More units were launched in Q4 than sold. With 87,299 new units added, launches registered a growth of 12 percent YoY. Yet again, at 25,735, Mumbai saw the largest volume of new units launched in Q4. Pune recorded fresh launches of 11,540 units, a jump of 25 percent YoY. At 12,073 units, Bengaluru registered 19 percent growth YoY in new units launched. While NCR witnessed a 12 percent rise (14,486 units), Ahmedabad 8 percent (5,349 units), Hyderabad 7 percent (10,986 units) , and Chennai 6 percent (3,952). Kolkata was the only market where new launches declined by 8 percent (3,172 units).
Consistent with the upward trend seen in the past few quarters, the share of sales of the Rs 1 crore-plus category grew significantly to 29 percent in Q4 22-23 compared to 25 percent a year ago. This can be attributed to the homebuyer’s need to upgrade to larger living spaces with better amenities. The share of home sales in the Rs 50 lakh to Rs 1 crore category grew 38 percent in Q4 from 35 percent a year ago.

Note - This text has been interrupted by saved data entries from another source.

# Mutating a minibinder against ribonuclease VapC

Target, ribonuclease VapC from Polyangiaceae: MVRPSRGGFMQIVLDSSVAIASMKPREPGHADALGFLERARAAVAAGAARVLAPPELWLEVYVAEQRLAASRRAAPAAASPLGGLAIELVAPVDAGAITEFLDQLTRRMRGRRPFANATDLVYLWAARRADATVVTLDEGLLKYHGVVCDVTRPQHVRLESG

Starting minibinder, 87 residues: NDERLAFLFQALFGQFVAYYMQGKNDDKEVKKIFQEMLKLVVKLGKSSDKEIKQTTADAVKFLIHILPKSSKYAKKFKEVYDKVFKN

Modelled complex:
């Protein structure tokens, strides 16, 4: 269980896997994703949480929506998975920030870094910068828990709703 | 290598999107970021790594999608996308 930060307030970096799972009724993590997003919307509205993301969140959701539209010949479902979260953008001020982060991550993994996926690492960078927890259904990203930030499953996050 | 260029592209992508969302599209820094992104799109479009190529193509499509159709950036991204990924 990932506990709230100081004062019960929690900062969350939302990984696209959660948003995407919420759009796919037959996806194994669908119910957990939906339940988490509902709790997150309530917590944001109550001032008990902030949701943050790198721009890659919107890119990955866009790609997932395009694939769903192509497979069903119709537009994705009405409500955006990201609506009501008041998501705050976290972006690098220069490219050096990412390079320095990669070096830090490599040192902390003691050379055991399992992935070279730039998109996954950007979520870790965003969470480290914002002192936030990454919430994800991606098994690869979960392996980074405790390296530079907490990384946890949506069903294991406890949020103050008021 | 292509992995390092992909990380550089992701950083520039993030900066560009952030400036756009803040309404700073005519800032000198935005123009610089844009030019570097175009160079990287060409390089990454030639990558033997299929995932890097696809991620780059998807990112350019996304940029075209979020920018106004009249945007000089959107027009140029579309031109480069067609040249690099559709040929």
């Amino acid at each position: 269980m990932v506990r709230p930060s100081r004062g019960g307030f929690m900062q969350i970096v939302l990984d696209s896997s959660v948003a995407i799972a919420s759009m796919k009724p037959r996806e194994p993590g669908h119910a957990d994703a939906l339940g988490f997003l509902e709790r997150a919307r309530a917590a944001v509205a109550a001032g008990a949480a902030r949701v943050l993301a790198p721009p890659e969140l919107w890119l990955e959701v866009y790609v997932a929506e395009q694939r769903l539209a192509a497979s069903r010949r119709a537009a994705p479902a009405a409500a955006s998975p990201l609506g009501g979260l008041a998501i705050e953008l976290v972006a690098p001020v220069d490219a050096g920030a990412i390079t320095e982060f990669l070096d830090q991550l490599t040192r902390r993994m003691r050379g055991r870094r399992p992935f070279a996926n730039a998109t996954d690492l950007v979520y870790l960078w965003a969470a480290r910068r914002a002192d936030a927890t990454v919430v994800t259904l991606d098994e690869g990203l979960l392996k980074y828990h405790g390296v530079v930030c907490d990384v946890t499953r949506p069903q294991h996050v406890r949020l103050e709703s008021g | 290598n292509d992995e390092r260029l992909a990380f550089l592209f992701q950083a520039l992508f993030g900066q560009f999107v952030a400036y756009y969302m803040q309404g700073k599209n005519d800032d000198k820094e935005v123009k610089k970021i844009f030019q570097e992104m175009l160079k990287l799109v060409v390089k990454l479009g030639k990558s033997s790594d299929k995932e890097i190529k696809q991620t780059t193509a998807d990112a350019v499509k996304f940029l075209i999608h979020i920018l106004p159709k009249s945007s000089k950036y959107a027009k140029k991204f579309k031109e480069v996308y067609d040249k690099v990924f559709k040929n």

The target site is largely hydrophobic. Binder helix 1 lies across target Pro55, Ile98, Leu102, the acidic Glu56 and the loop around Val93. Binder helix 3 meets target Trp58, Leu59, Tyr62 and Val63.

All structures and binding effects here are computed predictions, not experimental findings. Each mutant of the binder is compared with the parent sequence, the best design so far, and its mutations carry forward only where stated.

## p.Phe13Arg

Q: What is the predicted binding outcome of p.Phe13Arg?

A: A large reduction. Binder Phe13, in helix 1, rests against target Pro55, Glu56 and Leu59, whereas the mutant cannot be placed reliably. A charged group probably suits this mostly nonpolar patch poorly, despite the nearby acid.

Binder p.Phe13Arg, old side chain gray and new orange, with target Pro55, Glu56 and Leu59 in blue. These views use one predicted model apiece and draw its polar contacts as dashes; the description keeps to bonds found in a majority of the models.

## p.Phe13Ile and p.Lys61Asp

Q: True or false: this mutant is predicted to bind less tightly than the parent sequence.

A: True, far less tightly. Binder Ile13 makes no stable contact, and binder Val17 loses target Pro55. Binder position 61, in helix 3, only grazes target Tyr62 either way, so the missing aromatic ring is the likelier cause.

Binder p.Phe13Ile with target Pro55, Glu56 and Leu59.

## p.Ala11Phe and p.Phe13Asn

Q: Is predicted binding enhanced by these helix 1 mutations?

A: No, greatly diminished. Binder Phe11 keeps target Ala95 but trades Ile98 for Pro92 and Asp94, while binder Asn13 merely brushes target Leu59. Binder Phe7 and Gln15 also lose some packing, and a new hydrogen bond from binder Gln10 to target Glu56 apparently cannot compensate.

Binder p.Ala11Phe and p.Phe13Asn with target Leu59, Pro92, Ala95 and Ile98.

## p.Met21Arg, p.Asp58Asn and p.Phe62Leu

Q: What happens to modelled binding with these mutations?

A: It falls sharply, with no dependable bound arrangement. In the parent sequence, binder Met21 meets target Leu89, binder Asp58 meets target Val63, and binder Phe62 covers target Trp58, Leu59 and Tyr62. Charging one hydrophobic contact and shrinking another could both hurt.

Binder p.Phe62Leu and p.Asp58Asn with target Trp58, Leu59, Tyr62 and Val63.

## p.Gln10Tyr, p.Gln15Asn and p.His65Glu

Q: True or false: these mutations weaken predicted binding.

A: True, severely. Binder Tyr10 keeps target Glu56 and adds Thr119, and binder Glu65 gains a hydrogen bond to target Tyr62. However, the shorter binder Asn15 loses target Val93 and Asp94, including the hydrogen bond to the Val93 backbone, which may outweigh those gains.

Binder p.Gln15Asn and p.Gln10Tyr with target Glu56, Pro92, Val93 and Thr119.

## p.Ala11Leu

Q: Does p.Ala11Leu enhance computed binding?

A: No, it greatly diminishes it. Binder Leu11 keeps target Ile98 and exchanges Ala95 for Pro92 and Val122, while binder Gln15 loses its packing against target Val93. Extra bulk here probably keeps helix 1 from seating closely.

The share of the sub-Rs 50 lakh segment, however, shrank from 41 percent in Q4 FY 21-22 to 32 percent in Q4 22-23, as rising prices and a relatively larger impact of the pandemic on homebuyers in this segment continued to weigh on demand, the report said.
Unsold inventory increased 6 percent YoY as fresh development activity has intensified. However, this is not much of a concern as the Quarters-to-Sell (QTS) level has dropped to 7.2 quarters in Q4 on the back of heightened sales, compared to 9.1 a year ago, the report said.
“The residential market remained resilient in the face of rising interest rates and prices as sales levels were sustained. The need for home ownership continues to drive demand even as the homebuyer’s ability to purchase has come under pressure over the past few months. The mid and premium segments have emerged as out performers in this market and can be expected to drive volumes for the remainder of 2023 as well,” said Shishir Baijal, Chairman and Managing Director, Knight Frank India.